In the first episode of a new podcast, The Critic and Her Publics, Merve Emre talks to Andrea Long Chu. LitHub is partnering with the New York Review of Books to publish transcripts of the discussions, which are taken from a lecture series hosted by Emre at Wesleyan University. As part of the event, Emre invited Chu to perform a bit of criticism on the spot: a response to Zoe Leonard’s 1992 textual artwork “I want a president.”

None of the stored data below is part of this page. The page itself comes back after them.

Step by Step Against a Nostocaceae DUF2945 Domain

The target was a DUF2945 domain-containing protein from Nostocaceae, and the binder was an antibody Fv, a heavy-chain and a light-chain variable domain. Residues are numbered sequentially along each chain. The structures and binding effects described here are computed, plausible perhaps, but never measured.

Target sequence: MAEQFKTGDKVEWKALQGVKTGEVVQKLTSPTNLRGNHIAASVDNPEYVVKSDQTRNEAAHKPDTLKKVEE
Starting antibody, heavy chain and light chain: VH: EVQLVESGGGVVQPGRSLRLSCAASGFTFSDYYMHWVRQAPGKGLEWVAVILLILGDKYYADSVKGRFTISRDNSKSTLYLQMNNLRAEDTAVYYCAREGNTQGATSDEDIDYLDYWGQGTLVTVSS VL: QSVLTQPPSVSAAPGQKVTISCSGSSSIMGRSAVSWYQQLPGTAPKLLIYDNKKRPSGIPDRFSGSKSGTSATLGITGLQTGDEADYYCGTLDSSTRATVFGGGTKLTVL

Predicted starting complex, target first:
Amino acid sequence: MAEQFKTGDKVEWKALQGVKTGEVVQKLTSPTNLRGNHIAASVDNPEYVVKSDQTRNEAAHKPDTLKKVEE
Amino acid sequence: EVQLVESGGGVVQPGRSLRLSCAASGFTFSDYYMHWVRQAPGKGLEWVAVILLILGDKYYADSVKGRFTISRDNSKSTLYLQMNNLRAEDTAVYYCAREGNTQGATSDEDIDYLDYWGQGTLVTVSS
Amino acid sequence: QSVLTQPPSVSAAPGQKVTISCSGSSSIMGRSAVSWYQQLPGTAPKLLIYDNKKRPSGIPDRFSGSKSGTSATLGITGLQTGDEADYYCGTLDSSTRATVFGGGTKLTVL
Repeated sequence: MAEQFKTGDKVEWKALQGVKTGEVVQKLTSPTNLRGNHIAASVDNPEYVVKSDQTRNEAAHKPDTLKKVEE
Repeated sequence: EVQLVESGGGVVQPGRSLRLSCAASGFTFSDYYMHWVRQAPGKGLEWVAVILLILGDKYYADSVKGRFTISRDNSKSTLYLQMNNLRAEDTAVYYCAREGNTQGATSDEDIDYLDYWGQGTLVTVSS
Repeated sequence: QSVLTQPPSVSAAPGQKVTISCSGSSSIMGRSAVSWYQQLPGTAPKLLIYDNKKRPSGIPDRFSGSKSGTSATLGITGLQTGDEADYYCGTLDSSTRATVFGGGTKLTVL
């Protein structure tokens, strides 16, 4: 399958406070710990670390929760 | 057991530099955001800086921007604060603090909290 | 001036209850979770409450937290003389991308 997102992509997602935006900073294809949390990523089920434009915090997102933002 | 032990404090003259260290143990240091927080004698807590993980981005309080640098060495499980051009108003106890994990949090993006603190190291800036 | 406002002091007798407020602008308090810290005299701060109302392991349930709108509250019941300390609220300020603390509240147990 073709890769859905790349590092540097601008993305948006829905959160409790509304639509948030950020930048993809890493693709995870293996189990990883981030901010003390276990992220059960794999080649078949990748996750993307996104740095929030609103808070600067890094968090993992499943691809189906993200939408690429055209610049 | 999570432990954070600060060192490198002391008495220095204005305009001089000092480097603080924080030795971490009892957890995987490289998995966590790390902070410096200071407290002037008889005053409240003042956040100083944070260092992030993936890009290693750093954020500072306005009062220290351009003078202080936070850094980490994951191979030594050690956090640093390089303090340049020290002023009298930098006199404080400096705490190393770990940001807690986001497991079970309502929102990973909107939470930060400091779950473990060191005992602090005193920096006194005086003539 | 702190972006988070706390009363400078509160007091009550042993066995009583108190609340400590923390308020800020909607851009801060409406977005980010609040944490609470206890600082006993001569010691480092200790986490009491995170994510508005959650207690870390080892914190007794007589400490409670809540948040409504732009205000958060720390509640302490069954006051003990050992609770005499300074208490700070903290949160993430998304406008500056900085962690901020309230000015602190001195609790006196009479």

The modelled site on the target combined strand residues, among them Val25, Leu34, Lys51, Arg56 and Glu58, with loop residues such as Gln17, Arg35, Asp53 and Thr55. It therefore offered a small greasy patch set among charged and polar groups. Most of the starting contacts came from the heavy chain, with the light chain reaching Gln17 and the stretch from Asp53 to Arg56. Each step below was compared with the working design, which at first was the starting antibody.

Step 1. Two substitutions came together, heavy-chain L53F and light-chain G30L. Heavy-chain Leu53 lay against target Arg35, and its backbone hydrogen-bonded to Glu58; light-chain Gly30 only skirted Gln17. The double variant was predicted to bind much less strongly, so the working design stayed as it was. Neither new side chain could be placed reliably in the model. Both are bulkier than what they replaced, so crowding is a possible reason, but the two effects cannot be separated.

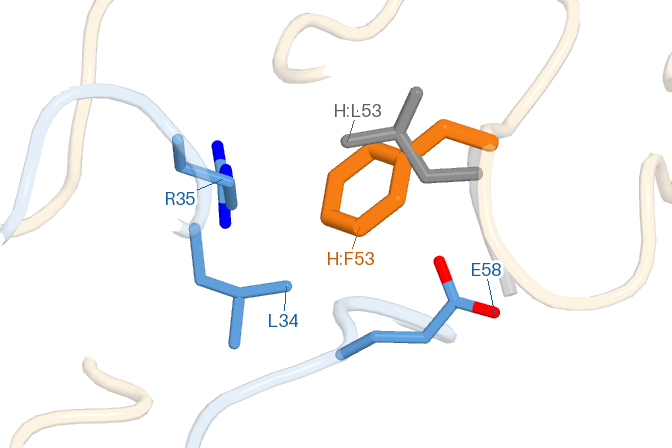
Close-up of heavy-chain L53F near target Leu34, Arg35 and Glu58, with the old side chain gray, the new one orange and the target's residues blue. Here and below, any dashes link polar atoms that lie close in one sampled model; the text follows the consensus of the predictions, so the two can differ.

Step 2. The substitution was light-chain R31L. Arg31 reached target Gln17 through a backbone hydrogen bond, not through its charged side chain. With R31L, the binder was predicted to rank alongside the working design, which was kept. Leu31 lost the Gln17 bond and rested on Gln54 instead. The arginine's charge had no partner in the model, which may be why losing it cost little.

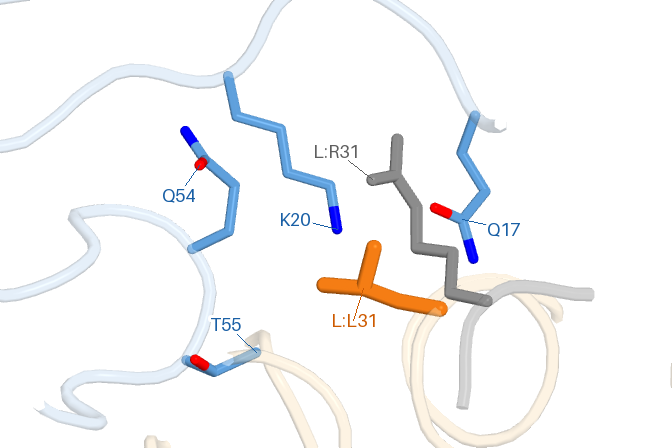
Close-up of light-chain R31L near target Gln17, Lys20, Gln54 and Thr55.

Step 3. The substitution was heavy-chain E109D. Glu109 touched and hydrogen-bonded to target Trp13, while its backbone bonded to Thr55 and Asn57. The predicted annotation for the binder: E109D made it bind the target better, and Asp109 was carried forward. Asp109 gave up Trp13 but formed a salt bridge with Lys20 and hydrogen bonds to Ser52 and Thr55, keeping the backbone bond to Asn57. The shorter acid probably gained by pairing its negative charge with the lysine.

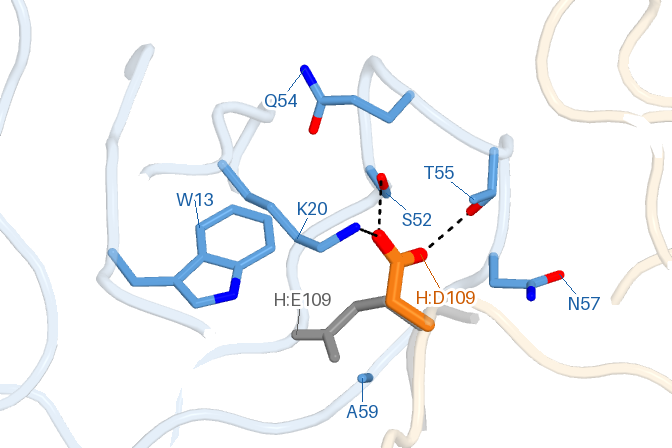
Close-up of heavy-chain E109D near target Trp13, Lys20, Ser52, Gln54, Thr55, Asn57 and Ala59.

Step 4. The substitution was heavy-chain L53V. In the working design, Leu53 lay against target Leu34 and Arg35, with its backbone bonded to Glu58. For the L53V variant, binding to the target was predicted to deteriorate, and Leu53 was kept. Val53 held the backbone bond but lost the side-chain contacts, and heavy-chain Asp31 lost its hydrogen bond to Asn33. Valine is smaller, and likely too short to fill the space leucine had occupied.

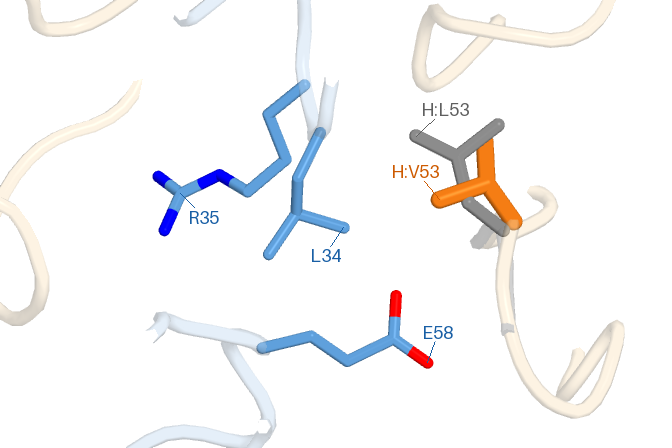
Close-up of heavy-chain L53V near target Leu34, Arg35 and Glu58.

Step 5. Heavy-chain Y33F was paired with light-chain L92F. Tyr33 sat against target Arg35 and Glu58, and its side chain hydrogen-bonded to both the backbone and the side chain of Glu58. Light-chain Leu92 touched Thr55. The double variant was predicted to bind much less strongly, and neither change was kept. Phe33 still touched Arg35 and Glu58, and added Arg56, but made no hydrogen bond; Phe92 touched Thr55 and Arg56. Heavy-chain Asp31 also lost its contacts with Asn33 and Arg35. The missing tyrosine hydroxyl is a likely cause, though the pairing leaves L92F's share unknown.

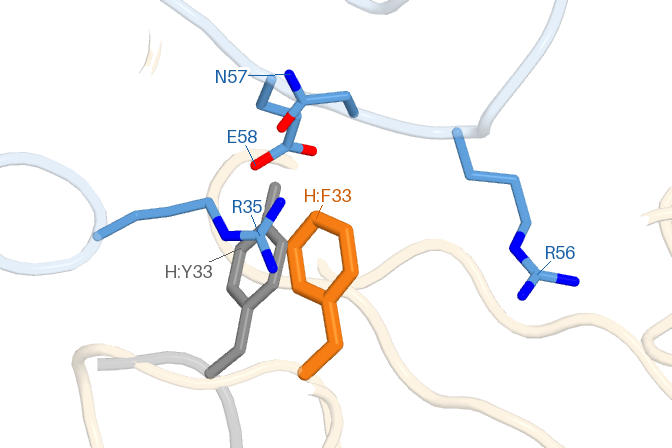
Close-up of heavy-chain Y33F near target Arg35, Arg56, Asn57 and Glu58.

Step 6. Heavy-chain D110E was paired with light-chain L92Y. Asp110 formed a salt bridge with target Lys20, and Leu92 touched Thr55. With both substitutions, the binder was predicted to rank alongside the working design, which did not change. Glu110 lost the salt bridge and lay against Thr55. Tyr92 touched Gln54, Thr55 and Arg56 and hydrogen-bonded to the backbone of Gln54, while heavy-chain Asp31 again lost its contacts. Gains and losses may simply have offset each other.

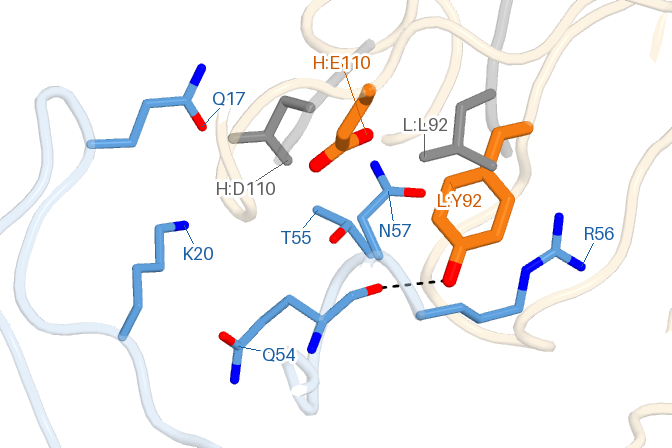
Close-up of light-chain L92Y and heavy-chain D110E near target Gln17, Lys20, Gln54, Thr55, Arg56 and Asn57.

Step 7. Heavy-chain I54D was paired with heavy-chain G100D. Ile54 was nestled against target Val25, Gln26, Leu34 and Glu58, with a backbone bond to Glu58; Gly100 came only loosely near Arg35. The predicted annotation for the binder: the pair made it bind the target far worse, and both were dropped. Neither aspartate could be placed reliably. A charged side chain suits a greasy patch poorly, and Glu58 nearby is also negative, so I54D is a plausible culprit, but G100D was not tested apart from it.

For the Paris Review Daily, Emmeline Clein visits the Kentwood Historical and Cultural Museum, otherwise known as the Britney Spears house, in the singer’s Louisiana hometown: “These cramped rooms are overwhelmingly, disorientingly tender, held together with tape and yellowed concert tickets and simple, true care.”
Grace Byron writes about Anna Kornbluh’s Immediacy: Or, the Style of Too Late Capitalism for the Los Angeles Review of Books.
Today is the last day to sign up for Tin House’s summer workshop, a weeklong writing intensive with faculty including Bryan Washington, Safiya Sinclair, Torrey Peters, Lars Horn, and many more. Scholarships are available for Native American/Indigenous and Palestinian writers, with application fees waived.
On Friday, February 2 at Powell’s Books, Kaveh Akbar will discuss his new novel, Martyr, with Karen Russell.